To get started, every investor should:
- Create or revisit investment goals, make sure they fit;
- Develop an appropriate resource allocation using widely diversified funds;
- Control costs; And
- Maintain vision and long-term discipline.
The first step to creating a good investment plan is integral. A fourth step is needed to reap the potential long-term benefits of that plan. Vanguard Successful investment policies Provide a detailed primer in all 4 steps. For our research on this and other topics, see Vanguard’s framework for building a diverse portfolio worldwide.
We also believe that you should periodically adjust your holdings to match your target asset mix.
Getting back into your target mix, or rearranging seems easy but often becomes emotionally difficult. Because it sells assets that have performed better for you and you need to buy those that haven’t done well.
In a market downturn, restructuring may require investing in assets that are losing value. “It violates our insights,” said Stephen Otkus, head of investor research at Vanguard.
Investment is a long-term proposal, most suitable for achieving long-term goals. Vanguard forecasts only modest gains for the 10-year period starting in the fourth quarter of 2019. We expect a globally diversified, 60% stock / 40% bond portfolio to provide annual returns in the 3.5% -6.3% range, for example. * (For details, see our 2020 Economic and Financial Markets Outlook, A new era of uncertainty.) Our investment strategists expect long-term gains even though there is a big downturn in stocks despite the “big risk”. But you need to invest, even in difficult times, to maximize your chances of capturing long-term prospects for market growth.
* These potential outcomes for long-term investment returns are generated by the Vanguard Capital Markets model3 (VCMM) and our investment strategy reflects the collective vision of the group. Return estimates exclude the effects of investment costs, taxes, and inflation. The expected risk premium – and the uncertainty surrounding those expectations – is one of the qualitative and quantitative inputs used in Vanguard’s investment methodology and portfolio building process.
Important: Estimates and other information generated by VCMM about the probability of different investment outcomes are speculative, do not reflect the actual investment outcomes and do not guarantee future outcomes. The distribution of return results from VCMM stems from 10,000 simulations for each modeled asset class. Simulations until September 30, 2019. Results from the model may vary with each use and over time. For more information, please see the notes section.
All investments are at risk, including the potential loss of money you invest. Be aware that fluctuations in financial markets and other factors can reduce the value of your account. There is no guarantee that any specific asset allocation or combination of funds will meet your investment objectives or give you a certain income level.

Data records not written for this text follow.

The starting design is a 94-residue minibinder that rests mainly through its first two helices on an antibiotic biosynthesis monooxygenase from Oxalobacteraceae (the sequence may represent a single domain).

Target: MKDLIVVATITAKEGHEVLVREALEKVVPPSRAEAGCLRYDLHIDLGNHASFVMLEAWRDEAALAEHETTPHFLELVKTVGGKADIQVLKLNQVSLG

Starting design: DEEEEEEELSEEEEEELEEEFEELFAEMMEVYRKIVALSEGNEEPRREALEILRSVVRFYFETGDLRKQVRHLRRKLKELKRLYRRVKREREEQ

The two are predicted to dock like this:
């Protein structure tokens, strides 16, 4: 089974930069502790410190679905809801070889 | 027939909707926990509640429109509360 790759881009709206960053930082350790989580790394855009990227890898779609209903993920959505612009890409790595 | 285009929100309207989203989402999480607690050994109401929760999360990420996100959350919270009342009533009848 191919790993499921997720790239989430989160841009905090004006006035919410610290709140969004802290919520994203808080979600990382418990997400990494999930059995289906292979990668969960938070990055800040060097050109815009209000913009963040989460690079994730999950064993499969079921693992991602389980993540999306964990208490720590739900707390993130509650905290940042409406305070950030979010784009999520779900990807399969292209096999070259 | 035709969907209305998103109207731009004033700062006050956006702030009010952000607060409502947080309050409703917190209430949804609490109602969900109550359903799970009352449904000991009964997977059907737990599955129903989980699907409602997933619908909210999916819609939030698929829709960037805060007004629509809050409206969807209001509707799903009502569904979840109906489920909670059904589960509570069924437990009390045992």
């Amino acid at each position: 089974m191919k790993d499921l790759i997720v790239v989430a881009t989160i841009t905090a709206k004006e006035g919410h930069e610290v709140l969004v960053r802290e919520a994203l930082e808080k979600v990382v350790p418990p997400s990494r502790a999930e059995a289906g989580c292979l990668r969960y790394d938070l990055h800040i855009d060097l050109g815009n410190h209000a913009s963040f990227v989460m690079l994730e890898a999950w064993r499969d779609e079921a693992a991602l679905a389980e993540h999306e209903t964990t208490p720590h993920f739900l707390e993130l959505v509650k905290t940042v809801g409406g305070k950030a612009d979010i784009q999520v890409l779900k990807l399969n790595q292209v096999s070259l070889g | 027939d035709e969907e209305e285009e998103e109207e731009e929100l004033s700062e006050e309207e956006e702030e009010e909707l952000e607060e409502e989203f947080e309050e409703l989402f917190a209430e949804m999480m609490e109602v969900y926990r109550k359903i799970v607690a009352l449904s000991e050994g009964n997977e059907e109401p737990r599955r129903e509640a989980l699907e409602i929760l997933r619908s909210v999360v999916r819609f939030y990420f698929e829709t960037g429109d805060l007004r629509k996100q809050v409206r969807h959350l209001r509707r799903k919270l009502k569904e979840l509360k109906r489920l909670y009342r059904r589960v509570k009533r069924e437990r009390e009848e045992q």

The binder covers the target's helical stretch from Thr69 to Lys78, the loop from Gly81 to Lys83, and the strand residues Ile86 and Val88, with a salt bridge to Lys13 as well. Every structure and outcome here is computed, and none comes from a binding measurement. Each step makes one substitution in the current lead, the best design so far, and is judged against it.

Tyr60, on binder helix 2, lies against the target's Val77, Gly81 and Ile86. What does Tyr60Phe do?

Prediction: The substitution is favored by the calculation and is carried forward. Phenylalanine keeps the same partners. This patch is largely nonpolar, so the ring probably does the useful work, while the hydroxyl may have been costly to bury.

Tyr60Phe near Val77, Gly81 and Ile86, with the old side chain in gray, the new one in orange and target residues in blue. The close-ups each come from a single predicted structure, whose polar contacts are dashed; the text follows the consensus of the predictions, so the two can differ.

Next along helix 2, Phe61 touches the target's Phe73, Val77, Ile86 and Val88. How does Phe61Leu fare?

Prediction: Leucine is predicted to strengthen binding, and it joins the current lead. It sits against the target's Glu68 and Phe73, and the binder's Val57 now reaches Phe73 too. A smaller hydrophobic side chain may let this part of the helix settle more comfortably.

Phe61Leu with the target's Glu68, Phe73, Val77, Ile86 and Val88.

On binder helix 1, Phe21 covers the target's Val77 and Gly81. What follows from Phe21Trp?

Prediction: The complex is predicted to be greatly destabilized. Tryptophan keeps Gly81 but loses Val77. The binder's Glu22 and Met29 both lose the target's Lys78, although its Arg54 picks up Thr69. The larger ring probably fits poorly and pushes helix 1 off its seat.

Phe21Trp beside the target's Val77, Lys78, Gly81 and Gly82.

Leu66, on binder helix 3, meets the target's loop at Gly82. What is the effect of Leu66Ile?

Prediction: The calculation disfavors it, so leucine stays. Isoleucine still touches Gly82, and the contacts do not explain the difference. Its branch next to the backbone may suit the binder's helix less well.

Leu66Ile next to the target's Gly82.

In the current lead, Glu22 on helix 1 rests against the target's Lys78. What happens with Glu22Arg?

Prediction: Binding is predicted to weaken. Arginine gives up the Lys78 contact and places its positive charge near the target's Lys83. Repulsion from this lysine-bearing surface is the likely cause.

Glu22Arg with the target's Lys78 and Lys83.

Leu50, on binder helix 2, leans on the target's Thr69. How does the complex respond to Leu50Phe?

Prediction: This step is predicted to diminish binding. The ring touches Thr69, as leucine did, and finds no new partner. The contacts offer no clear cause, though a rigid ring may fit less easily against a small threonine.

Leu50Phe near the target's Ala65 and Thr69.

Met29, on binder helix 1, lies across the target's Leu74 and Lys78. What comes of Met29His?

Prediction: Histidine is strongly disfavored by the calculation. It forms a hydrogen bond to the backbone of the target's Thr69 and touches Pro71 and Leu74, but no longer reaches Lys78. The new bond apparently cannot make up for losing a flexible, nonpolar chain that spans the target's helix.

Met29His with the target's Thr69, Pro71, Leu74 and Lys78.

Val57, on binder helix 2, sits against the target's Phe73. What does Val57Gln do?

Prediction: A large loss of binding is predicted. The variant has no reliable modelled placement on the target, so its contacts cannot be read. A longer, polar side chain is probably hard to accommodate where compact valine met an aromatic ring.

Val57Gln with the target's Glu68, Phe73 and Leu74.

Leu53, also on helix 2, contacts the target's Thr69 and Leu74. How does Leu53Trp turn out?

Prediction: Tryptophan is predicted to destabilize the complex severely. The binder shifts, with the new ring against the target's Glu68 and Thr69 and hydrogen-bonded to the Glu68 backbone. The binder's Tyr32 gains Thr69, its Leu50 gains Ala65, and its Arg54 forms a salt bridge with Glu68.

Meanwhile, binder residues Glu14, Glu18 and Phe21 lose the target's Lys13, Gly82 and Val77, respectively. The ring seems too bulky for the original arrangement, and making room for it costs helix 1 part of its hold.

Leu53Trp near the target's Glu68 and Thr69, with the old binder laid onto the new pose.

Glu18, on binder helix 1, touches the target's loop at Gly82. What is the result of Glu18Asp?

Diversity does not guarantee gain or protect from loss.
Important: Estimates and other information generated by VCMM about the probability of different investment outcomes are speculative, do not reflect the actual investment outcomes and do not guarantee future outcomes. VCMM results will vary with each use and time.
VCMM estimates are based on a statistical analysis of historical data. Future income may behave differently from the historical patterns contained in the VCMM. More importantly, VCMM can underestimate the unselected extreme negative situations in the extreme historical period on which the model is based on assumptions.
VCMM is a proprietary financial simulation tool developed and maintained by Vanguard’s initial investment research and consulting team. The model predicts future income distribution for a wide array of broad asset classes. This asset class includes the U.S. and international equity markets, several maturities of the U.S. Treasury and the corporate fixed income market, the international fixed income market, the U.S. money market, commodities and specific alternative investment strategies. The theoretical and empirical basis for the Vanguard Capital Markets model is that the returns of different asset classes reflect the compensation required by investors to bear different types of systematic risk (beta). A key part of the model is to estimate the dynamic statistical relationship between risk factors and asset returns, derived from statistical analysis based on monthly financial and economic data available since the early 1960s. The Monte Carlo simulation method is used to highlight the causes of risk and the approximate correlation between asset classes and uncertainty and chaos over time. The model often generates a large set of simulated results for each asset class on the horizon. In this simulation the prediction is obtained by calculating the measure of the central tendency. The results produced by the tool will vary with each use and time.